Semua teori-teori dasar pembelajaran berbahasa di atas pada hakikatnya adalah pemikiran filosofis ahli tentang hakikat dari bahasa dan pembelajaran berbahasa. Kita tidak bisa mengesampingkan salah satu teori di atas dan mengatakannya tidak relevan lagi dengan perkembangan zaman. Sebab, hingga era revolusi industry 4.0 ini, semua teori-teori di atas tidak bisa dipisahkan dengan kurikulum pembelajaran bahasa saat ini, seperti kurikulum 2013 yang dikembangkan dan dilaksanakan di Indonesia.  
Kurikulum 2013 merupakan wujud dari upaya pemerintah Indonesia untuk menjawab tantangan era industri 4.0. Kurikulum 2013 ini menuntut peran yang lebih dari filsafat untuk membangun masyarakat Indonesia yang cerdas.

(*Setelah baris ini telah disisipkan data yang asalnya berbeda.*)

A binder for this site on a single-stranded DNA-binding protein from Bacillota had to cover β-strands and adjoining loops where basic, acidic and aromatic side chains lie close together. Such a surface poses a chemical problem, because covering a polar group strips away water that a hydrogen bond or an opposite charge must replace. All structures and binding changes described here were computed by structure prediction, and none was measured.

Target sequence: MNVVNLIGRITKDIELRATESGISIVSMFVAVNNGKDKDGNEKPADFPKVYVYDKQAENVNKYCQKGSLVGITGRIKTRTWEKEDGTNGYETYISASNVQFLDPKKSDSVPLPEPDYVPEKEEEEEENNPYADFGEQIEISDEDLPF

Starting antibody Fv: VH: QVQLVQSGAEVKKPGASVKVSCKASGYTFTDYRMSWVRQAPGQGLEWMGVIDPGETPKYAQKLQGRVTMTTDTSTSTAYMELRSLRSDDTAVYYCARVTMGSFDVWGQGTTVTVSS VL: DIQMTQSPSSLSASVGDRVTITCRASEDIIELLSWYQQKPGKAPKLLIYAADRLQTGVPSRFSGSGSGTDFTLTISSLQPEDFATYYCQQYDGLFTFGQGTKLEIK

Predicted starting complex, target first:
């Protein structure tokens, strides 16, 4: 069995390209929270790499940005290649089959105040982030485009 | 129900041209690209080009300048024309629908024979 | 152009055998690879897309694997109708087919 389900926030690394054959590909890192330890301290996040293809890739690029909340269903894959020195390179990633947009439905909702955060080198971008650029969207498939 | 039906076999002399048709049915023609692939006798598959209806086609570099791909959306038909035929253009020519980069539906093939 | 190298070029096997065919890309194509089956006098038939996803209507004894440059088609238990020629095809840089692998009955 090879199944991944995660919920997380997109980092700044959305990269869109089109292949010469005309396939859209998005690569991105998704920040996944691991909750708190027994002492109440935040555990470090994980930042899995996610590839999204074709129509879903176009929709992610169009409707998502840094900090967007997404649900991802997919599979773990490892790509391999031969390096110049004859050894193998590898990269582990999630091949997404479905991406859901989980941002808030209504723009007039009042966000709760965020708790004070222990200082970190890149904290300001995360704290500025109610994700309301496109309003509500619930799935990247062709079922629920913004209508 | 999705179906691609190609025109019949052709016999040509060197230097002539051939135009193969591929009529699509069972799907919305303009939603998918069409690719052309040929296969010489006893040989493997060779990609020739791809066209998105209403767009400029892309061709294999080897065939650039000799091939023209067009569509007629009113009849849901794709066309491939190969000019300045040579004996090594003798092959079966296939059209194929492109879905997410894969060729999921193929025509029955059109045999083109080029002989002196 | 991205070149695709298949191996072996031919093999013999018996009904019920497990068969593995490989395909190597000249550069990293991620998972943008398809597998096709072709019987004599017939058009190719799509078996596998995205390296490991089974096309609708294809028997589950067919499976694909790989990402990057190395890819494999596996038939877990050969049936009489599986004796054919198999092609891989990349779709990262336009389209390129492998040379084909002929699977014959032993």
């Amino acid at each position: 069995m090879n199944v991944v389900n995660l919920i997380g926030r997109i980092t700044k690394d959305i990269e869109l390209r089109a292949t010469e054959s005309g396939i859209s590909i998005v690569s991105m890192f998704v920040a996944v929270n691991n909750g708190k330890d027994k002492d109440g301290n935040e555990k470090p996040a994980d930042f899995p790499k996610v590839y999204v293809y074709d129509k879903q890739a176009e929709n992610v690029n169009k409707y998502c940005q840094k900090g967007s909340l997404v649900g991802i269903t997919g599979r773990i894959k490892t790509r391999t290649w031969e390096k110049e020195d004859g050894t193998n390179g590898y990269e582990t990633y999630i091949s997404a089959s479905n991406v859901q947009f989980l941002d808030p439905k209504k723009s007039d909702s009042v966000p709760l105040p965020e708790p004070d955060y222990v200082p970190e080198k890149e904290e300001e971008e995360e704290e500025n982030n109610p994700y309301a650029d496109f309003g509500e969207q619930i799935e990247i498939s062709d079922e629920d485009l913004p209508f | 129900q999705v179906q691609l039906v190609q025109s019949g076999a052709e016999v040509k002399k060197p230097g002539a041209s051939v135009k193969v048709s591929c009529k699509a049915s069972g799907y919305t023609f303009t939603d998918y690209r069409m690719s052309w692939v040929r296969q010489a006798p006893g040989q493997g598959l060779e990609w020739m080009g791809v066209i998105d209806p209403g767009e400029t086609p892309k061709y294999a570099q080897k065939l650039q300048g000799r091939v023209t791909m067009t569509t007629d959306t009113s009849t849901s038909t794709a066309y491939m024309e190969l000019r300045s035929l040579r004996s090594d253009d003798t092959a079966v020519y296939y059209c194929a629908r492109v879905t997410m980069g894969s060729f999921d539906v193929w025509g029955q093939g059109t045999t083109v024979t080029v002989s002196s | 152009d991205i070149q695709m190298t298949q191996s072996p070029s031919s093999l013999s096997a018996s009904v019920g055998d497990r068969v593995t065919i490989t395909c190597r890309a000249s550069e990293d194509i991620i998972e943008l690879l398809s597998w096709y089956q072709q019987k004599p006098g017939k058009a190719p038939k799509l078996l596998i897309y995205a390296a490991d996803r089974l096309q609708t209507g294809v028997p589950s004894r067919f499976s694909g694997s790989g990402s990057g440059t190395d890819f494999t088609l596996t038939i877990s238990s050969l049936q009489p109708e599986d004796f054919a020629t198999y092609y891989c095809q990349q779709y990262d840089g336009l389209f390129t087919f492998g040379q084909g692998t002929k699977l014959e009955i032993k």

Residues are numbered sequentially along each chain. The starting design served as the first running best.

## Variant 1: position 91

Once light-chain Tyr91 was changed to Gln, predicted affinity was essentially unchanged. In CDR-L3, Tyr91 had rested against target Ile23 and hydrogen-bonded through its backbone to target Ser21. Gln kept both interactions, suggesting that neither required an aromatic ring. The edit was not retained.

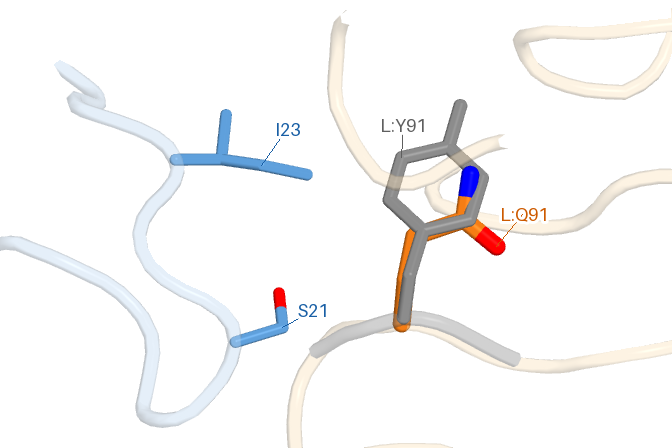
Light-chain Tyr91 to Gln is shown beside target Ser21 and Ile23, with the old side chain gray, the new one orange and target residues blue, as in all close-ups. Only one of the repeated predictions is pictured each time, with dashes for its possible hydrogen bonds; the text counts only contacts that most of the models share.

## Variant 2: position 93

Tuntutan itu jelas tersirat dalam berbagai istilah yang dimunculkan, seperti; pembelajaran berbasis text, penalaran inductive, pendekatan scientific, hingga pembelajaran berbasis kompetensi (competencies-based learning) yang menuntut pembelajaran bahasa mampu merubah kognitiv, psikomotor, dan afektif pembelajar bahasa di Indonesia.
Khusus terkait pembelajaran bahasa berbasis kompetensi, jelas terhubung dengan teori-teori filsafat di atas. Kompetensi kognitif terhubung langsung dengan teori kognitif dan teori sibernetik. Kompetensi psikomotor terhubung langsung dengan teori behaviourisme. Kompetensi afektif terhubung langsung dengan teori humanisme dan teori mentalis. Artinya, bahasa tidak bisa dikatakan berubah dalam artian, kedatangan yang baru menghilangkan yang lama. Bahasa berkembang melengkapi atau menyempurnakan bentuk yang lama. Begitu juga dengan kurikulum bahasa, perubahan kurikulum tidak bisa dipahami sebagai pergantian yang baru dengan yang lama. Akan tetapi, pengembangan yang lama menuju bentuk yang saat ini dianggap paling sesuai dengan kondisi yang ada.
Di samping itu, peran filsafat juga sangat terasa pada skop pembelajaran bahasa yang dikatakan oleh Hallyday (dalam Saragih, 2019), yaitu; learning language, learning about language, dan learning through language. Melalui learning language, pembelajaran berbahasa dituntut untuk memahami bahwa bahasa itu ada aturan, di mana aturan tersebut merupakan bagian dari cara berpikir penutur asli bahasa terkait tentang bahasa yang dapat dipahami dengan learning about language. Pada akhirnya, melalui learning through language, pembelajaran bahasa memberikan arah bagi pembelajar bahwa bahasa adalah jendela ilmu, bahasa adalah pintu yang bisa menghubungkan manusia dengan dunia.    

Daftar Pustaka
Kathleen Graves. 2000. Designing Language Course: a Guide for Teachers. USA: Heinle Cengage learning.
Print, Murray. 1993. Curriculum Development and Design: Second Edition.  Australia: Allen & Unwin.
Richards, Jack C. 2001. Curriculum Development in Language Teaching. New York: Cambridge University Press.
Saragih, Amrin. 2019. “Tema-Tema Penilitian Bahasa untuk Disertasi”. FBS UNP (tidak diterbitkan).
Sudarsono. 2008. Filsafat Ilmu: Suatu Pengantar. Jakarta: Rineka Cipta.